La putain a écrasé les bois vierges
Allongée sur le ventre, les bras étendus,
[…]
Près de l’eau, il reste un arbre
Qui chante dans le vent frais, et une fleur. » (Gwernig, 1997 : 32)
27La ville est toujours cet espace où la nature est souillée et les familles détruites, mais ce n’est plus un fantasme, c’est une chronique. Littérature de témoignage, de voyage, poésie et romans d’exilés participent de cette critique contemporaine de l’espace urbain. Elle rejoint certes celle, conservatrice, du XIXe siècle, mais elle porte en elle une autre réflexion sur le rapport à la modernité qui ne serait pas nécessairement urbaine. Dans une collection de textes courts qu’il prête à un certain Herry Goulard et où il tente d’épuiser l’espace briochin, Herve Gouedard décrit la ville comme une fuite en avant. L’auteur supposé peste contre l’urbanisation et se vante d’avoir assassiné trois géomètres venus prendre des mesures en face de chez lui. Il veut retenir de cette — petite ! — ville les derniers éléments d’une ruralité évanescente et garde le souvenir d’un merle, d’un goéland, d’un cygne ou d’un écureuil... Il regrette la disparition des cafés et la multiplication des lotissements et se félicite de voir moins de voitures dans la ville de Saint-Brieuc (Gouedard, 2022). La ville n’est certes plus terra incognita, mais elle n’est pas pour autant un avenir souhaité.
28Le profil des brittophones a considérablement changé au cours du dernier siècle. Aujourd’hui, peu nombreux sont les anciens qui disent savoir lire leur langue, contrairement aux jeunes qui ont eu la chance d’être scolarisés en breton (TMO Régions - Région Bretagne, 2018 : 44). Beaucoup de ces jeunes devront passer une partie leur existence en ville. En 2012, plus de la moitié des jeunes adultes issus du lycée Diwan habitaient Brest, Rennes ou Nantes (Office public de la langue bretonne, 2013 : 10), mais que lisent-ils ?
29Ceux qui n’ont pas le goût du sordide ou des tableaux misérabilistes trouveront peutêtre leur bonheur dans l’évocation d’une autre citadinité : les aventures rocambolesques d’un fringant médecin brestois (Oillo, 1996), les amours assassines d’un enseignant rennais (Denez, 2008 : 49-58) ou les autofictions d’un universitaire de Wellesley College (Ar C’halan, 2009)...
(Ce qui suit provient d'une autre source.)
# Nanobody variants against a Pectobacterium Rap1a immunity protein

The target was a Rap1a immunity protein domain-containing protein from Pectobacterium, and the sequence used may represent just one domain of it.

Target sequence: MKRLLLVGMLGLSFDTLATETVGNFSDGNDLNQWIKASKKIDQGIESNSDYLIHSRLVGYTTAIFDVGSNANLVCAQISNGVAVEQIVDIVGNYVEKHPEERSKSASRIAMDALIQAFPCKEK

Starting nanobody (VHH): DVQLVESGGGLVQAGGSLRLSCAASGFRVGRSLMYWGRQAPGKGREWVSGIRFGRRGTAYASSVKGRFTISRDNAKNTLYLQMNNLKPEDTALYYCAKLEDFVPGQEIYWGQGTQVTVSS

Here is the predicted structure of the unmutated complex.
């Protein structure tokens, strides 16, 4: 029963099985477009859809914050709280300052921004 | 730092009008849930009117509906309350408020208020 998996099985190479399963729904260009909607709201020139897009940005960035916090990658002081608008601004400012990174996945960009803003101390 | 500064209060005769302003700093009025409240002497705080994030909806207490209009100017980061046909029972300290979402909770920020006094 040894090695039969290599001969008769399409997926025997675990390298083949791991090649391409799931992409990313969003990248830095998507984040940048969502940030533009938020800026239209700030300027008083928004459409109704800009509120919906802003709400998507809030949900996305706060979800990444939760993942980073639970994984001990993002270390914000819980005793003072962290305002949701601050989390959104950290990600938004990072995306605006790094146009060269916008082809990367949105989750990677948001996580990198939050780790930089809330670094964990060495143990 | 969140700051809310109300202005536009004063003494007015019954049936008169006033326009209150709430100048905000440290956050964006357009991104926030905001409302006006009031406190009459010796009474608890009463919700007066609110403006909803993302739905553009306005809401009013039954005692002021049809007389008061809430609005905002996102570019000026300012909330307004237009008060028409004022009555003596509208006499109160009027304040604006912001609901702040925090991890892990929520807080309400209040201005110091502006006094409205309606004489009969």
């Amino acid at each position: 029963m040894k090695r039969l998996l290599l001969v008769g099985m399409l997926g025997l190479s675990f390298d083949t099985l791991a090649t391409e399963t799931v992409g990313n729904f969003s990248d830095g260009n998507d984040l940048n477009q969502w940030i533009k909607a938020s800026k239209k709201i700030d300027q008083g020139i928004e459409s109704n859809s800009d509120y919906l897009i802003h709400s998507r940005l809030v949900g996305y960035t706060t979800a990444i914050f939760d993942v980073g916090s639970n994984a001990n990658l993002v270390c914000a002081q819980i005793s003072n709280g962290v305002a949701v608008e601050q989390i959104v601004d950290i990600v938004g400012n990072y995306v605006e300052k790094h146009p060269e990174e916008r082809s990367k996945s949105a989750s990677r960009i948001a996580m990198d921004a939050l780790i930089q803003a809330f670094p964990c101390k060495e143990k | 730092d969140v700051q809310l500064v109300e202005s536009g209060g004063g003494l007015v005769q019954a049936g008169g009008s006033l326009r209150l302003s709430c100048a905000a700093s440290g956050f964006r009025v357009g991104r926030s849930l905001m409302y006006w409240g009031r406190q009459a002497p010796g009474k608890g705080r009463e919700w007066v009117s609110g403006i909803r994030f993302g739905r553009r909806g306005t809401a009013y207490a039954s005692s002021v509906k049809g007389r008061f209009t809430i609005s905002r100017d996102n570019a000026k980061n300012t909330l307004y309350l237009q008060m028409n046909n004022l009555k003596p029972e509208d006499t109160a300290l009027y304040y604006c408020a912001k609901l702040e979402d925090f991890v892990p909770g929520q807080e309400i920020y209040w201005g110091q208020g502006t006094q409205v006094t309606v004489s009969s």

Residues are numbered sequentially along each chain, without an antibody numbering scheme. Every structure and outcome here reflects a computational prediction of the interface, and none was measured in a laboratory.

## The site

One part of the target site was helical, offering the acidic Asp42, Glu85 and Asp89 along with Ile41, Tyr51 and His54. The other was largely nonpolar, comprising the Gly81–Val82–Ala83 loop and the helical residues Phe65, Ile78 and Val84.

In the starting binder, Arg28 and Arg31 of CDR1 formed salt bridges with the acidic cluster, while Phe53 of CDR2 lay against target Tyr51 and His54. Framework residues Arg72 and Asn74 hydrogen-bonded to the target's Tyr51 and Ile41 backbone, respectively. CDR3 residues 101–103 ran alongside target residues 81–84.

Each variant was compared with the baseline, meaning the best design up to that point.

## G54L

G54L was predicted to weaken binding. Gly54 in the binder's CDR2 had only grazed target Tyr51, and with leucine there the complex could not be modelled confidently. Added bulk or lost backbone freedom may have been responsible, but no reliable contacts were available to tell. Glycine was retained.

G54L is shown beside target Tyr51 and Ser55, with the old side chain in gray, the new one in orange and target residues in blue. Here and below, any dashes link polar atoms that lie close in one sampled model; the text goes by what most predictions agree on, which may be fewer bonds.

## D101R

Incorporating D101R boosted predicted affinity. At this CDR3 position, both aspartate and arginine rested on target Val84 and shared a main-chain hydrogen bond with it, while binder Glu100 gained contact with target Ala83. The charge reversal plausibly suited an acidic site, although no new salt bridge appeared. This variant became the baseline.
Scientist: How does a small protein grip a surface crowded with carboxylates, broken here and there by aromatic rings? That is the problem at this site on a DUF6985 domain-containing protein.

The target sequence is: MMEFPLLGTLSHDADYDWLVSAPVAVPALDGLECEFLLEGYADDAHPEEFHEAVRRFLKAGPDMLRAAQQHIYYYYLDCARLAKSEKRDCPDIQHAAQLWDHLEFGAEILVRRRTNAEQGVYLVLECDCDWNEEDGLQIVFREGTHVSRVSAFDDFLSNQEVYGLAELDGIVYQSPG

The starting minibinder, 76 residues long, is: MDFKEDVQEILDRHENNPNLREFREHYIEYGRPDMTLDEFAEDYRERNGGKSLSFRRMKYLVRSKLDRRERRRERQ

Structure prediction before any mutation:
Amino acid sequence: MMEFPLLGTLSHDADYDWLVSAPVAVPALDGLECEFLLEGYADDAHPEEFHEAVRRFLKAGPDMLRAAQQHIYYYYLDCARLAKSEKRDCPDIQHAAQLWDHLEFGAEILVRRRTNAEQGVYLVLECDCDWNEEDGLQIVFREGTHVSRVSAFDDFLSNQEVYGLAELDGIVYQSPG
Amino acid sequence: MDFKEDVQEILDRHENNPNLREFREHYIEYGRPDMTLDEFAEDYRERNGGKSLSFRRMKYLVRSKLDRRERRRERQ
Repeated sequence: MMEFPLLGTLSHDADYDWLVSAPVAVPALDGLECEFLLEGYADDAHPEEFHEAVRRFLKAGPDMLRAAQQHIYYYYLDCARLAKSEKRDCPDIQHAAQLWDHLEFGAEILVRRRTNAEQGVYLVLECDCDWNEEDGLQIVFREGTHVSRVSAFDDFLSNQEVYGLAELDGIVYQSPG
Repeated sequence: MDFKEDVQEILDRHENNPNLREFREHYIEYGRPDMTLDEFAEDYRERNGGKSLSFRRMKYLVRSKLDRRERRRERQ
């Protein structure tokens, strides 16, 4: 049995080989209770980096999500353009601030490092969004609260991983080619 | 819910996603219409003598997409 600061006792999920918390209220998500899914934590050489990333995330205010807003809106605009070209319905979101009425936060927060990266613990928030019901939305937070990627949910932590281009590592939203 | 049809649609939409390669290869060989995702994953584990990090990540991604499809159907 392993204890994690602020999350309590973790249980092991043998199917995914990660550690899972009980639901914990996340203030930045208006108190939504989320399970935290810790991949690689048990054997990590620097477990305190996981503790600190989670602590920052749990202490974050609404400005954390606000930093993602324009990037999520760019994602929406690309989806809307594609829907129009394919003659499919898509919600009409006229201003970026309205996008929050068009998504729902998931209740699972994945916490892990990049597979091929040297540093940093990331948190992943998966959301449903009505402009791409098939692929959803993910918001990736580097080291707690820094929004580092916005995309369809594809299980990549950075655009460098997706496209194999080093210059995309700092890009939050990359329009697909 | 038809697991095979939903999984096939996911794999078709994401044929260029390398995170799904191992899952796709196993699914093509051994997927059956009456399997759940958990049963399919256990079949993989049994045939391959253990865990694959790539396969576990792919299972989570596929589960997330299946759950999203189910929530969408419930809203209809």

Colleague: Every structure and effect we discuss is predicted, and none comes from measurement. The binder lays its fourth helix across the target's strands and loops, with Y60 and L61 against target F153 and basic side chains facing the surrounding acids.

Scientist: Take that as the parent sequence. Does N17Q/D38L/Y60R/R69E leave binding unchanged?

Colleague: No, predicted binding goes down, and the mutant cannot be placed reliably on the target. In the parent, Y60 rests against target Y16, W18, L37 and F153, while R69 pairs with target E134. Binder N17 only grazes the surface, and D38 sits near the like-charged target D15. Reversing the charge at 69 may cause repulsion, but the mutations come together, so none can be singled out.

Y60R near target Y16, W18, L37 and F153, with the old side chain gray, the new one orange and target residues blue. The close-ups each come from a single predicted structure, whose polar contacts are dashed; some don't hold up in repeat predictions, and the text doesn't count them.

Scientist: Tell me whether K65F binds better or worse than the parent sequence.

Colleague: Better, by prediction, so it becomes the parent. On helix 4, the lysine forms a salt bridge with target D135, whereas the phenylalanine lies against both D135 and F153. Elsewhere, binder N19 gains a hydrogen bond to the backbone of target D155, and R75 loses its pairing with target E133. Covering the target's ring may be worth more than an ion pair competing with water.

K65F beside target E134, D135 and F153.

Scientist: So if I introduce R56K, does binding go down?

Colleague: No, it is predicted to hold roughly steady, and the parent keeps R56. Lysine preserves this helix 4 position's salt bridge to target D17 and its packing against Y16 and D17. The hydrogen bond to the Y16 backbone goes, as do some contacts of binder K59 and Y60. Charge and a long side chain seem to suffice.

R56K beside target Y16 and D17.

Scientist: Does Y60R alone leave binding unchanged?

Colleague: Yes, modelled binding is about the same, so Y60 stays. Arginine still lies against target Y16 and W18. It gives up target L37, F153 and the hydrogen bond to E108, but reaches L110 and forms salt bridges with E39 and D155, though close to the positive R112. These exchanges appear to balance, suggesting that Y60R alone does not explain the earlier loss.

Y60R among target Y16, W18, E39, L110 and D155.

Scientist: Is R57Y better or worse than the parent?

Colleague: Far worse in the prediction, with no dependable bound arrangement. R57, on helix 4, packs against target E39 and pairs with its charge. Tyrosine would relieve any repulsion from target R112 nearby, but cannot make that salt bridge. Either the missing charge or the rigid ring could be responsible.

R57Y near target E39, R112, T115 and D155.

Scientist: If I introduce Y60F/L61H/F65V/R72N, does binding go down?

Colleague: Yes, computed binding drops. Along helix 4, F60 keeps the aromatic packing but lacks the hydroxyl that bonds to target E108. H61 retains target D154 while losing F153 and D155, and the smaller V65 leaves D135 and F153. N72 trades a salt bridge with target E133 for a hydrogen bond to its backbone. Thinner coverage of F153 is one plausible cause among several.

30Il n’empêche, cette topophobie multiséculaire sourd parfois dans des textes contemporains. Si elle fut un temps anachronique, elle rencontre aujourd’hui les préoccupations des néoruraux et continue d’infuser un esprit de scepticisme, voire de résistance à la course folle de l’urbanisme. Décomplexées, les lettres bretonnes n’en sont pas pour autant déterritorialisées.